The return on getting the basics right, Hibberd argues, is substantial:
“Understand the basics, understand the foundations, and you’ll quickly find that you’re going to satisfy 70, if not 80% of any issues that you’ve come across.”
The boards that treat shadow AI as a symptom of strategic ambiguity – rather than a problem to be policed – will build governance frameworks that hold. The tools are not going away.
Employee appetite is not going away.
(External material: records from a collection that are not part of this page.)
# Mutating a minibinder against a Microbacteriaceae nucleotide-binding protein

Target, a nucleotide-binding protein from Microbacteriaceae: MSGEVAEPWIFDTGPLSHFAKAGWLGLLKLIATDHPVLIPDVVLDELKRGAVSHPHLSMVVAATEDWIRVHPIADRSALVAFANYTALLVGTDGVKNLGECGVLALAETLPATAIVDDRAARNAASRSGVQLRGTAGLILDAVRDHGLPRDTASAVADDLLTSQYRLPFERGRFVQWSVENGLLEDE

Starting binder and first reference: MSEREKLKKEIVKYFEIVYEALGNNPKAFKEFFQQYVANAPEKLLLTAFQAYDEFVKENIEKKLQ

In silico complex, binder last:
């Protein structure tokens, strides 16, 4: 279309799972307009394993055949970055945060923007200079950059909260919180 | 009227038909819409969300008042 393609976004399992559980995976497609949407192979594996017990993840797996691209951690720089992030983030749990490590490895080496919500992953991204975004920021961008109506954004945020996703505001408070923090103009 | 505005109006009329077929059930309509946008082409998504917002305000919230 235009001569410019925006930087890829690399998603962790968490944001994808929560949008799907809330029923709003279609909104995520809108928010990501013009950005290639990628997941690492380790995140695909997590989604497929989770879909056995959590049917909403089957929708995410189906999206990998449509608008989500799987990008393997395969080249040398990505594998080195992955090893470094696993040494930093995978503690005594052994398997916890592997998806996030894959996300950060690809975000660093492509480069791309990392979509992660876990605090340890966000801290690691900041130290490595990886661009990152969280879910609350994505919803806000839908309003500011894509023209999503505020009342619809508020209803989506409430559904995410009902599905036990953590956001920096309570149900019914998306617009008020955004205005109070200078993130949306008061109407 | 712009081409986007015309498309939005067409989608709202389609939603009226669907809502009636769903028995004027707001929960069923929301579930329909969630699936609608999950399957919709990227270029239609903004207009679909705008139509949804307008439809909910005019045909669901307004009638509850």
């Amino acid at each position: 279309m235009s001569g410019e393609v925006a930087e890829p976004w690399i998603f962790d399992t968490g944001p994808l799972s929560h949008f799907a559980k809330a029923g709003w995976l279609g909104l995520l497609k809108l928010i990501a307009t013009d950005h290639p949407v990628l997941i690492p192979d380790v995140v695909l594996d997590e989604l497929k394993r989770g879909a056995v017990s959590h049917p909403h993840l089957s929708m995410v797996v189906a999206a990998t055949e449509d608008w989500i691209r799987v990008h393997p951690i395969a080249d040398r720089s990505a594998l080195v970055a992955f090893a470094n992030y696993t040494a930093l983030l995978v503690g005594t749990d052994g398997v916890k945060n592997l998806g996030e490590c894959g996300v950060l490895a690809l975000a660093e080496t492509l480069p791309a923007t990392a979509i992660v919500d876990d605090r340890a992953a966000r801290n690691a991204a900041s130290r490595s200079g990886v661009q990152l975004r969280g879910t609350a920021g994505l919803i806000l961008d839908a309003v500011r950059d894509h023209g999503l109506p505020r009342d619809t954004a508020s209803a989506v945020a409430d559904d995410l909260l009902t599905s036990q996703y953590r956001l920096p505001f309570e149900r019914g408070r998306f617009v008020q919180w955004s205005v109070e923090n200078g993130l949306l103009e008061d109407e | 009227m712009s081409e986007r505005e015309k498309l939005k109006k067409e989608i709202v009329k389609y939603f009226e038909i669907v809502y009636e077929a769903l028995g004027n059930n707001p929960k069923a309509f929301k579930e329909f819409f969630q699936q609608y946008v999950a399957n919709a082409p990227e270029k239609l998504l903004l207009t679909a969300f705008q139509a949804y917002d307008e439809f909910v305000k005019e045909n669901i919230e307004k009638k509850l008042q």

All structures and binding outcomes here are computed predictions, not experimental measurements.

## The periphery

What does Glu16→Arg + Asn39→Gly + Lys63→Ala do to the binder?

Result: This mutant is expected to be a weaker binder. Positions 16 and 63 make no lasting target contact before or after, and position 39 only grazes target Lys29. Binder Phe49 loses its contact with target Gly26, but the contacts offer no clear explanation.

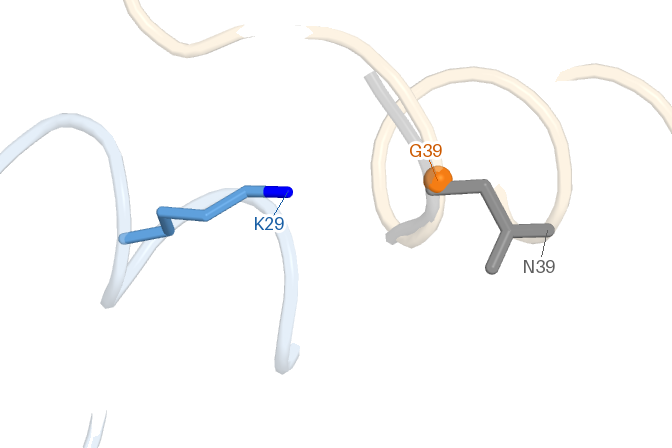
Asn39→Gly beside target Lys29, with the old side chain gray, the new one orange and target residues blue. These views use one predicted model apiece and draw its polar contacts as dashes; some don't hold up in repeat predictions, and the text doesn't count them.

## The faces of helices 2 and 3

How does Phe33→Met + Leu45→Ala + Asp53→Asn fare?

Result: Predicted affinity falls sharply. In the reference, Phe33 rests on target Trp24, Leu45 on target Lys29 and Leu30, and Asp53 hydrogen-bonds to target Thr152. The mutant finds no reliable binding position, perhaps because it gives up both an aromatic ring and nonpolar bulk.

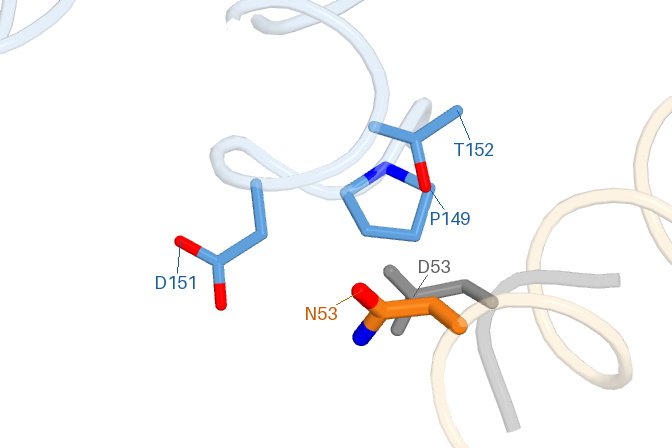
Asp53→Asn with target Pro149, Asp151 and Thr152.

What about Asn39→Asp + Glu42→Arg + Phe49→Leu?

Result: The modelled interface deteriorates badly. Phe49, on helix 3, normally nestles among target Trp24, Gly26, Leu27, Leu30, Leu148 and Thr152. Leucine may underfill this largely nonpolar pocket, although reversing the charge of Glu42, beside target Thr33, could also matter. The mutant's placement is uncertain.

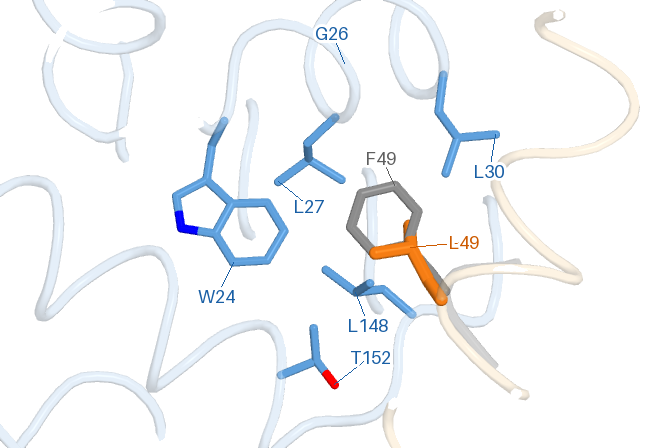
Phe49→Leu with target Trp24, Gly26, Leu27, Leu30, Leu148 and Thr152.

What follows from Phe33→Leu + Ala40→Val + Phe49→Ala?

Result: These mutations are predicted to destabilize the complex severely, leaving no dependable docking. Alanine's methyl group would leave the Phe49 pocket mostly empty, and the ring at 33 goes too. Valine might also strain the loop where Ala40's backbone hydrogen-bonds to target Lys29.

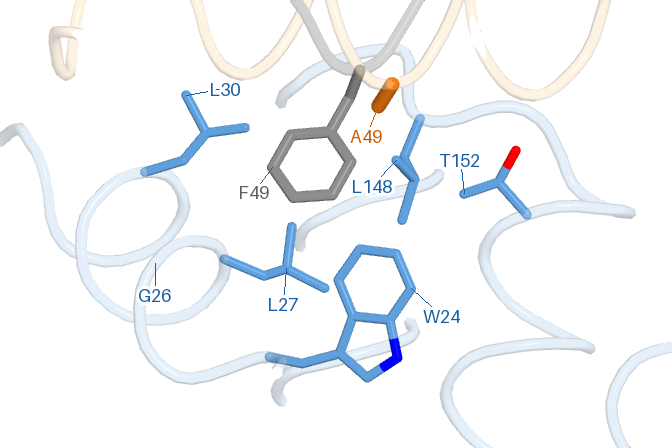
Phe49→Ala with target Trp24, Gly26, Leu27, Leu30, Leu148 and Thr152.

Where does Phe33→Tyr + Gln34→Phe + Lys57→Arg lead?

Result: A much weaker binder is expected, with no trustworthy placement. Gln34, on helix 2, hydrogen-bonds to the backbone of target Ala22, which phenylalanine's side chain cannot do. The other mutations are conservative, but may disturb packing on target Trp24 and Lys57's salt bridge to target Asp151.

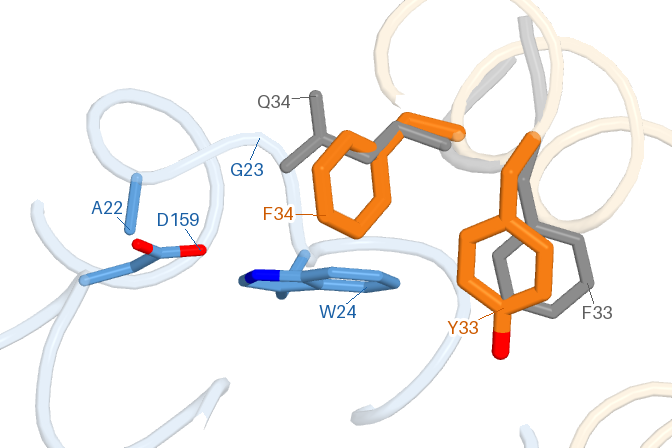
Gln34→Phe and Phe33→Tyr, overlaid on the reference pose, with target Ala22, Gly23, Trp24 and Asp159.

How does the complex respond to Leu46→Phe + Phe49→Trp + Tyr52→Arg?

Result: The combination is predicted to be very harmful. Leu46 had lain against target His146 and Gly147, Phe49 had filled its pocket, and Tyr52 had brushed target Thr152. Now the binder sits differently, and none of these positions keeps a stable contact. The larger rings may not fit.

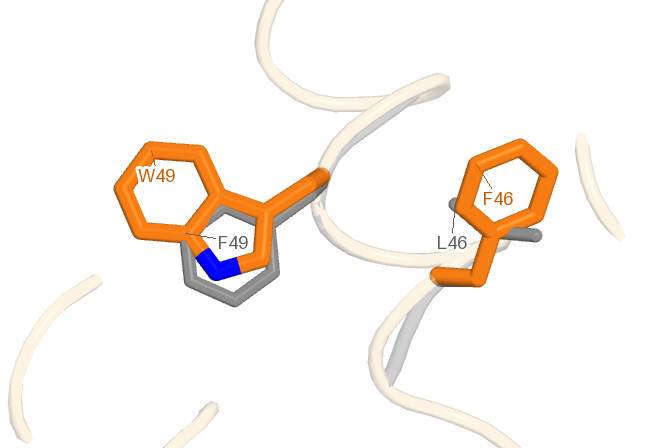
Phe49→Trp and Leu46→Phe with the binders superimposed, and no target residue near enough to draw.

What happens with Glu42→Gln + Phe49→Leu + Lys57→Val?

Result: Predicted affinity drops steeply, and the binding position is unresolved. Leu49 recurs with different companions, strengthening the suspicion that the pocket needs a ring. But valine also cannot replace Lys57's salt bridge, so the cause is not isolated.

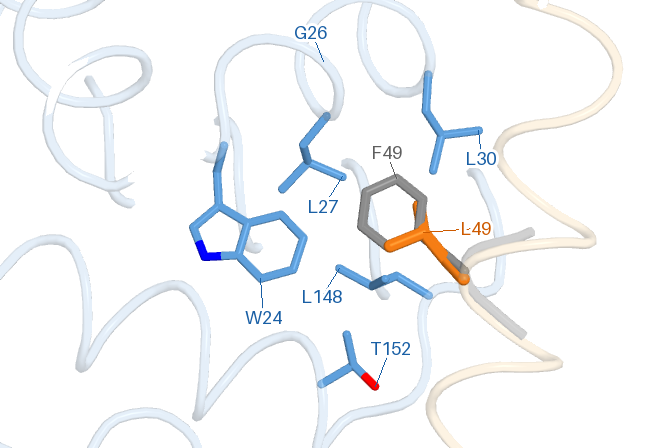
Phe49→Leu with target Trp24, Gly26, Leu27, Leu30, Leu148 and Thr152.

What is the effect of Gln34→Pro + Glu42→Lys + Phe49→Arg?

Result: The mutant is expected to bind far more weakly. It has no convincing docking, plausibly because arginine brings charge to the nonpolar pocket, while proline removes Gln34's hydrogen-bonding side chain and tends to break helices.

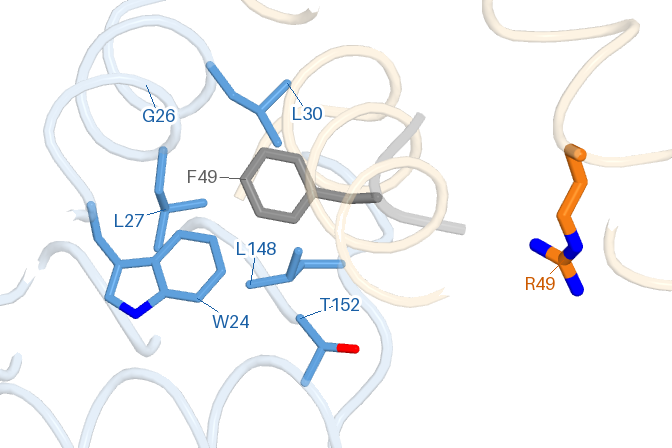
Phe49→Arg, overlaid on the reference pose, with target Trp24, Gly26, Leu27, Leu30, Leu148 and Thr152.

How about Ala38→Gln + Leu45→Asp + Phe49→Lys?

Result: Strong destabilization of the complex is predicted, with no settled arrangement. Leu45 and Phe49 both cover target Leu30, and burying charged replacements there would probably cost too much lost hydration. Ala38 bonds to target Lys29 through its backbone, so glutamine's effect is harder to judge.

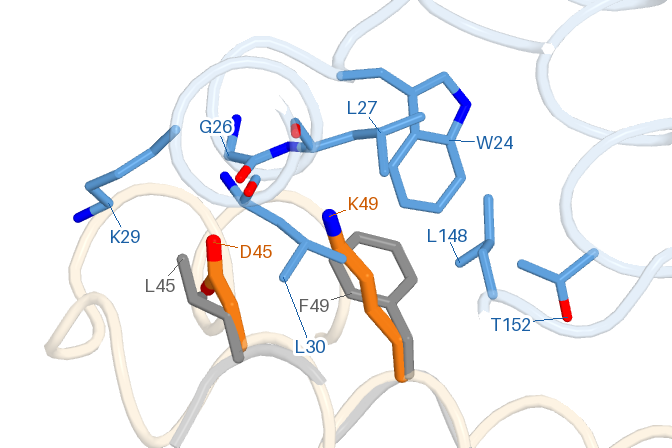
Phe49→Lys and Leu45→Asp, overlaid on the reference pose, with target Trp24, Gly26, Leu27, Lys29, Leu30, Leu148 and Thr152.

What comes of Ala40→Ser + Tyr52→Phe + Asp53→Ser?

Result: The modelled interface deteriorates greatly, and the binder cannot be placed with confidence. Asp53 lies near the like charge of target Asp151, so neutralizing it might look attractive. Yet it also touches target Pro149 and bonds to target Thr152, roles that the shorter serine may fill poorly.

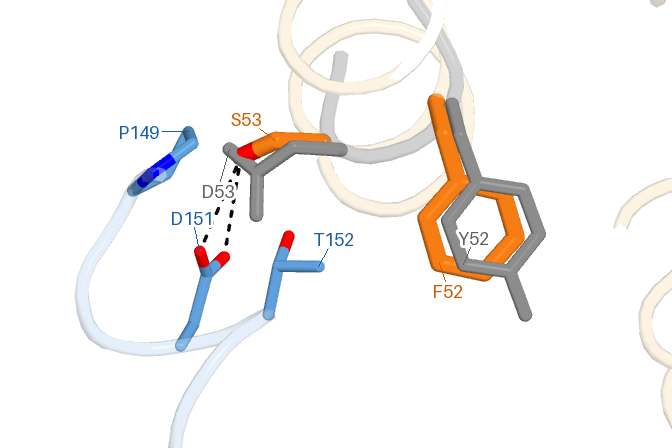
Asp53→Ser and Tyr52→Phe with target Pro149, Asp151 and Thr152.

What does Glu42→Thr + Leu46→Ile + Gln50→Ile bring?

And with regulatory enforcement timelines now measured in months, organisations still waiting for a definitive internal policy before acting are already behind.
The only question left is whether leadership has decided what to do – or whether employees will decide for them.
FAQs
What is shadow AI?
Shadow AI refers to the use of artificial intelligence tools by employees without formal organisational approval, policy, or oversight.
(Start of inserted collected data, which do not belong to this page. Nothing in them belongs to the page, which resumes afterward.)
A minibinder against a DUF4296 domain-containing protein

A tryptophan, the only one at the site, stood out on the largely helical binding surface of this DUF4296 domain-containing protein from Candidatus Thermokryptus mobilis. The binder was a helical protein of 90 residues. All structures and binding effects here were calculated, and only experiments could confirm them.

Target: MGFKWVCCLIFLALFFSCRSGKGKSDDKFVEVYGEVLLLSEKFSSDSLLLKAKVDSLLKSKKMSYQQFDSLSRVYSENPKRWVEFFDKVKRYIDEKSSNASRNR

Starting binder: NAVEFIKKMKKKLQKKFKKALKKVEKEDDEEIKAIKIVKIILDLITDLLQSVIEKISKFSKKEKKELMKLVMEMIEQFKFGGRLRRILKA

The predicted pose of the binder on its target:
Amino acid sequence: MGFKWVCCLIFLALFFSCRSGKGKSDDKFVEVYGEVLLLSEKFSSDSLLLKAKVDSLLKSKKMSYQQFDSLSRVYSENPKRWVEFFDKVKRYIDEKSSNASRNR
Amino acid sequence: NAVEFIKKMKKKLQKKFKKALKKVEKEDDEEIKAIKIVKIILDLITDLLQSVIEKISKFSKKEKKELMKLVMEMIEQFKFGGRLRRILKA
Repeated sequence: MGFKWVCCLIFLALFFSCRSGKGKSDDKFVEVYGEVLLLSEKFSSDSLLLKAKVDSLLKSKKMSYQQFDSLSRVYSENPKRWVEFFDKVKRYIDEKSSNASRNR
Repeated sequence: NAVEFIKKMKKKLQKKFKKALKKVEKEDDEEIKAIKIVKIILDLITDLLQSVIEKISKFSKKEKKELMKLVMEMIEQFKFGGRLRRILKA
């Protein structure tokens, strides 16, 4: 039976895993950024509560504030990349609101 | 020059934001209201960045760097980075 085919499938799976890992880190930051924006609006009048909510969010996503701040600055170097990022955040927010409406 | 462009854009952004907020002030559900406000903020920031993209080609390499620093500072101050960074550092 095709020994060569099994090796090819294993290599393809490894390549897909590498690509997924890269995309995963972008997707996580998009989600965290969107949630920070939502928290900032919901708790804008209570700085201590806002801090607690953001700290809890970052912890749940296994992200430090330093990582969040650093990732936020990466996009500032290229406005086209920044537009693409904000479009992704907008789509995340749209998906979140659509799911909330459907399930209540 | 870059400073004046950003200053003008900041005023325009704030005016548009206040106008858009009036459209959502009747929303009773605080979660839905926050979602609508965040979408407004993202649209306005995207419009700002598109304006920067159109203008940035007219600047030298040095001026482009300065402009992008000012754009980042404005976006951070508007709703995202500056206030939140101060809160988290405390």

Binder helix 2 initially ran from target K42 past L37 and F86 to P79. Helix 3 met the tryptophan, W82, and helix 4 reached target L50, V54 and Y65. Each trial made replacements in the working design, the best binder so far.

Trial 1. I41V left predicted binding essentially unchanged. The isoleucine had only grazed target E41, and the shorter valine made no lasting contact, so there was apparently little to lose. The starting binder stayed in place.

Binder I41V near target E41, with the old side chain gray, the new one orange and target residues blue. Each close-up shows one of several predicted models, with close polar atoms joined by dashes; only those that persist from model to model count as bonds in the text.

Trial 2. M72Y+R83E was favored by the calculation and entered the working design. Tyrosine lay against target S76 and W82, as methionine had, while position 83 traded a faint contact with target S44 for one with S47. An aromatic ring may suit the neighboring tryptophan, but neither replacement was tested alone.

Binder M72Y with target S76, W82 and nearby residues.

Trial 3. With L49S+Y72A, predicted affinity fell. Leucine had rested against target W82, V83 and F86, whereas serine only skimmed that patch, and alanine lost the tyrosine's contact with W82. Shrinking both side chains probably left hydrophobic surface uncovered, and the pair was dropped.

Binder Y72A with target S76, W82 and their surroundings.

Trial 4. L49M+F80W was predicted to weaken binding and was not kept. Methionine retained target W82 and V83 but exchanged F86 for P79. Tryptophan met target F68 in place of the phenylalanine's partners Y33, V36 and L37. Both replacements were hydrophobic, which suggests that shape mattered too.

Why is shadow AI a risk for businesses?
Employees using unsanctioned AI tools can inadvertently expose sensitive customer data, company intellectual property, and personally identifiable information to third-party platforms outside the organisation’s control.
How is shadow AI different from shadow IT?
Shadow AI carries greater risk than traditional shadow IT because the data employees feed into AI tools – customer transcripts, financial records, strategic plans – is typically far more sensitive than files shared through an unapproved cloud drive.
What should organisations do to address shadow AI?
Organisations should start by defining clear AI objectives, appointing a cross-functional governance lead, and grounding policy in the core principles of the EU AI Act: fairness, transparency, and effectiveness.
Does the EU AI Act cover shadow AI?
The EU AI Act does not target shadow AI directly, but its compliance obligations – particularly around high-risk AI systems and accountability frameworks – apply regardless of whether tools were formally sanctioned at organizational level.